Presumably each purchase is independent and can buy each card with equal probability $\frac{1}{30}$.
Suppose $P(n,k)$ is the probability that after $n$ purchases you are missing $k$ lucky cards. Then $P(n+1,k)=\frac{30-k}{30}P(n,k)+\frac{k+1}{30}P(n,k+1)$ starting at $P(0,6)=1$ and $P(0,k)=0$ for $k \not = 6$. This can easily be calculated, for example using a spreadsheet.
You are interested in the smallest $n$ such that $P(n,0) \gt 0.8$. It turns out that $P(97,0) \approx 0.79402$ while $P(98,0) \approx 0.80031$.
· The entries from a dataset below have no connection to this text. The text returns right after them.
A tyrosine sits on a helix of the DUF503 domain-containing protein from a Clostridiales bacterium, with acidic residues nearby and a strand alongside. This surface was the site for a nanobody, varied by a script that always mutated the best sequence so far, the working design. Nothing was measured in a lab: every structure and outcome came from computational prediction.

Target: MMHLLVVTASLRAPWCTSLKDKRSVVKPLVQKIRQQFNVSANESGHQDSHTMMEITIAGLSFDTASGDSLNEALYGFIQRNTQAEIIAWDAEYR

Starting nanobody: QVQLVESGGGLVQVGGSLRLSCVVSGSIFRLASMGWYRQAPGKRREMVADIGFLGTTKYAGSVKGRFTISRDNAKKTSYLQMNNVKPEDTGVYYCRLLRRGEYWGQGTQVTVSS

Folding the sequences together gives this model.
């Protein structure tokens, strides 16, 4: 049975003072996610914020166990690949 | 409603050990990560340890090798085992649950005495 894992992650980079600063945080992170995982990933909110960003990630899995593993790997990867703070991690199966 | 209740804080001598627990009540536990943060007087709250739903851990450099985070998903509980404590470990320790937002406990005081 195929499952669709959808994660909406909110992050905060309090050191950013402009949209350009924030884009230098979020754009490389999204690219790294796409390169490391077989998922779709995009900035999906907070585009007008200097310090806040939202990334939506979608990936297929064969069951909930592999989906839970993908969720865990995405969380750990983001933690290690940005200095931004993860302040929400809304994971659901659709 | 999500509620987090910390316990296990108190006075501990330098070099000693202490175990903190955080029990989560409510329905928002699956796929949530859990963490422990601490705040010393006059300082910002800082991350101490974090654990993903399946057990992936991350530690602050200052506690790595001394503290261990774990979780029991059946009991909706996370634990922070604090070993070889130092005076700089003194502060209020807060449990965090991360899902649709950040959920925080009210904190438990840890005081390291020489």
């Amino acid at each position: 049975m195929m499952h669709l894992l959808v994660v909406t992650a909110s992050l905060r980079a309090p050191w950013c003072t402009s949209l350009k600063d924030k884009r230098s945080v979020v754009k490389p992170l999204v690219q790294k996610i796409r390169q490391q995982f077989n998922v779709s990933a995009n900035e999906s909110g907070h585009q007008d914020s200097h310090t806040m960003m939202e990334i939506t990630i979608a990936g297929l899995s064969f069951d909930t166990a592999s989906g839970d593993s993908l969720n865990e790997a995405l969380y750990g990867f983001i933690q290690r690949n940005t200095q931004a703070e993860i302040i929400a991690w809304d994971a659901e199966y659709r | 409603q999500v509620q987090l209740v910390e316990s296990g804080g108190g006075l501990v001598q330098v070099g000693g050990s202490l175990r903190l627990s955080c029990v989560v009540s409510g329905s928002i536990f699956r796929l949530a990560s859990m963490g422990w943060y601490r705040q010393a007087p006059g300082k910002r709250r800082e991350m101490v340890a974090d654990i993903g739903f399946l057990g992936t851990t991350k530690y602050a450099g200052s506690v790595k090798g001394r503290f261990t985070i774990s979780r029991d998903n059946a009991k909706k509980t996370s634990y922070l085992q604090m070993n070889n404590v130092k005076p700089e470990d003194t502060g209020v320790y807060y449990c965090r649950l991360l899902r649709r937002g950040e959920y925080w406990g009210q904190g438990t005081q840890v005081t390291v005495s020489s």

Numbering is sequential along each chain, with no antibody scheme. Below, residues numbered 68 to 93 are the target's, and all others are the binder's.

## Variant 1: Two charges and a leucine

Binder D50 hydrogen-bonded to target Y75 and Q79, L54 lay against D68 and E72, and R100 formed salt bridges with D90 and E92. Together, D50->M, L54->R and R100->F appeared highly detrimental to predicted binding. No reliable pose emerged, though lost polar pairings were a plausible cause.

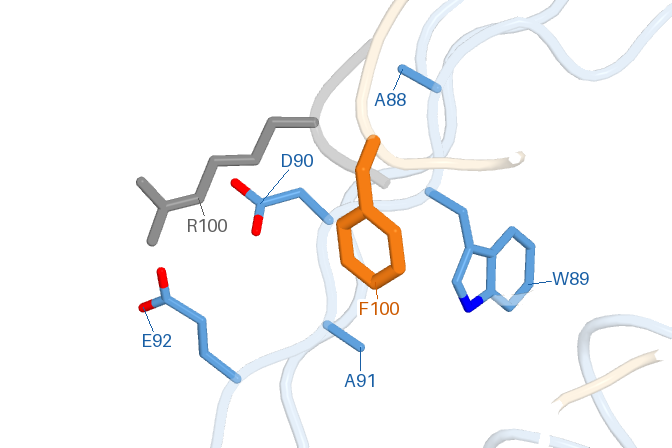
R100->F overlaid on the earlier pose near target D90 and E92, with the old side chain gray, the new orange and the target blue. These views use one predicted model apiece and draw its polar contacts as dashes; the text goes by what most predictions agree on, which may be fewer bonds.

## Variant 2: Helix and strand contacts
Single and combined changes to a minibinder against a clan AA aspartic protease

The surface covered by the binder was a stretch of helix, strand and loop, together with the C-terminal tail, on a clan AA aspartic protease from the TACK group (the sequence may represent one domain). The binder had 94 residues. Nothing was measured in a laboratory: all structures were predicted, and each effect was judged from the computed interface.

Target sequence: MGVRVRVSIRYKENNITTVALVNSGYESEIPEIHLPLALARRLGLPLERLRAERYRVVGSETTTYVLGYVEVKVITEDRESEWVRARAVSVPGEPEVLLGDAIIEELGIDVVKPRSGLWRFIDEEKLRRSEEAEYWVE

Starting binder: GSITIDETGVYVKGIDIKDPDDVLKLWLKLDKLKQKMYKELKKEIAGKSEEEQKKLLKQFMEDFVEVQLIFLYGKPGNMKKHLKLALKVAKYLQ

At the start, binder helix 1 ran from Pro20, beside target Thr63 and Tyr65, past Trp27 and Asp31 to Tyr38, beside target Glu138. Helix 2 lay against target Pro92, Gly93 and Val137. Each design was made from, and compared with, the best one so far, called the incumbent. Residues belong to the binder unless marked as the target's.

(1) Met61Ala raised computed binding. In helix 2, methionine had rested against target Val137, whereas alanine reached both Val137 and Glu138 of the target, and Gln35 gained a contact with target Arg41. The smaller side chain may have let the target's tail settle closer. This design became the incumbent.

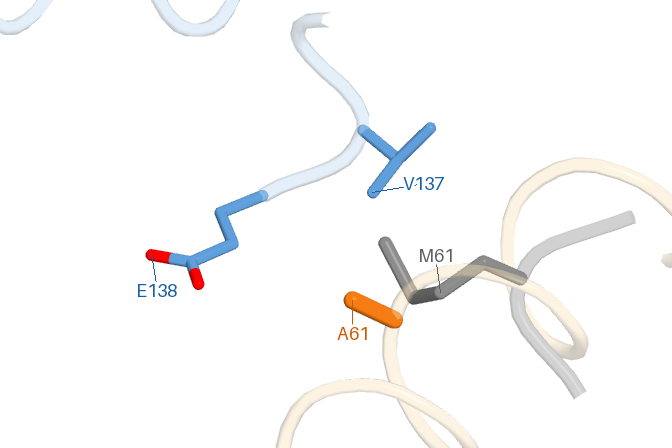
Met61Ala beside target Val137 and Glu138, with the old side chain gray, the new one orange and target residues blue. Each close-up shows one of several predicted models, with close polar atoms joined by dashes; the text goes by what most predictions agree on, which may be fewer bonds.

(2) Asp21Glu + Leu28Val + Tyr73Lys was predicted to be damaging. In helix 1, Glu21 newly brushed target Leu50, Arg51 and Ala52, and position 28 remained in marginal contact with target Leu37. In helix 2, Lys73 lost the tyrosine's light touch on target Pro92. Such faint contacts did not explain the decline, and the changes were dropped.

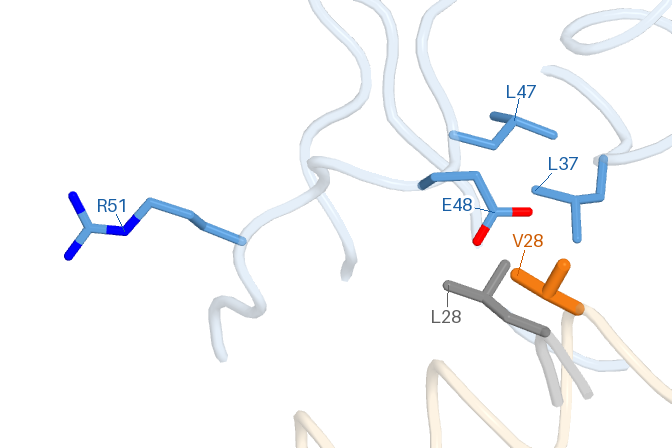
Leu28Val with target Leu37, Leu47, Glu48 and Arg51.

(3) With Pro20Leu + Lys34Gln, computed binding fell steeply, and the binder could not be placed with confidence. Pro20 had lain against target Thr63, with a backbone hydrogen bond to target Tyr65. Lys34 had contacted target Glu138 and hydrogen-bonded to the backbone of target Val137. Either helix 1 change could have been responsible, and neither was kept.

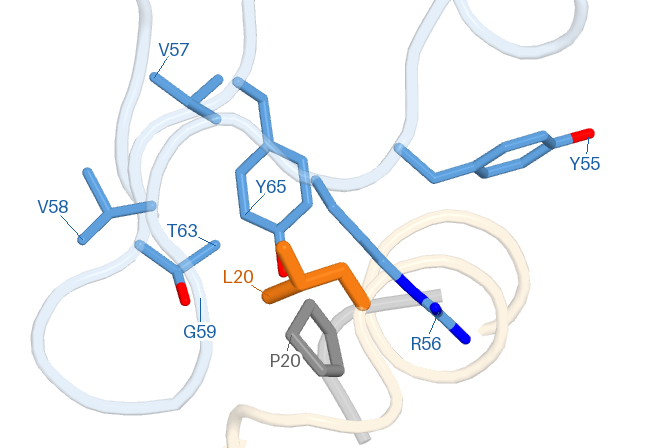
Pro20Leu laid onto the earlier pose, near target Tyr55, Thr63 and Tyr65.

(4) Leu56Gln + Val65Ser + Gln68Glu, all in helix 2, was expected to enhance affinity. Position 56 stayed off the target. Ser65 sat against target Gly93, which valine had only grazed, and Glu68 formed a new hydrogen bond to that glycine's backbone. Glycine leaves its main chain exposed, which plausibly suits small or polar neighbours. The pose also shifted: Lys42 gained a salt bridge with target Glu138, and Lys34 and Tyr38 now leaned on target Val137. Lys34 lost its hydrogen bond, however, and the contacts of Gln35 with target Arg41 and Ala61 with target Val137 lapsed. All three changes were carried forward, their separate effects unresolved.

As a check on the calculations, the expected number of cards needed to be bought to get all the lucky cards is both $\displaystyle\sum_{n=0}^\infty (1-P(n,0)) = 73.5$ and $30\left(\frac16 + \frac15 + \frac14 + \frac13 + \frac12 + \frac11\right)=73.5$.
Added
If purchases were without replacement (meaning that at $30$ purchases you have all the cards, lucky and unlucky), the recurrence becomes
$P(n+1,k)=\frac{30-n-k}{30-n}P(n,k)+\frac{k+1}{30-n}P(n,k+1).$
You now find $P(29,0) = 0.8$. This is not a surprise as the probability the final card purchased is lucky is $\frac{6}{30}=0.2$.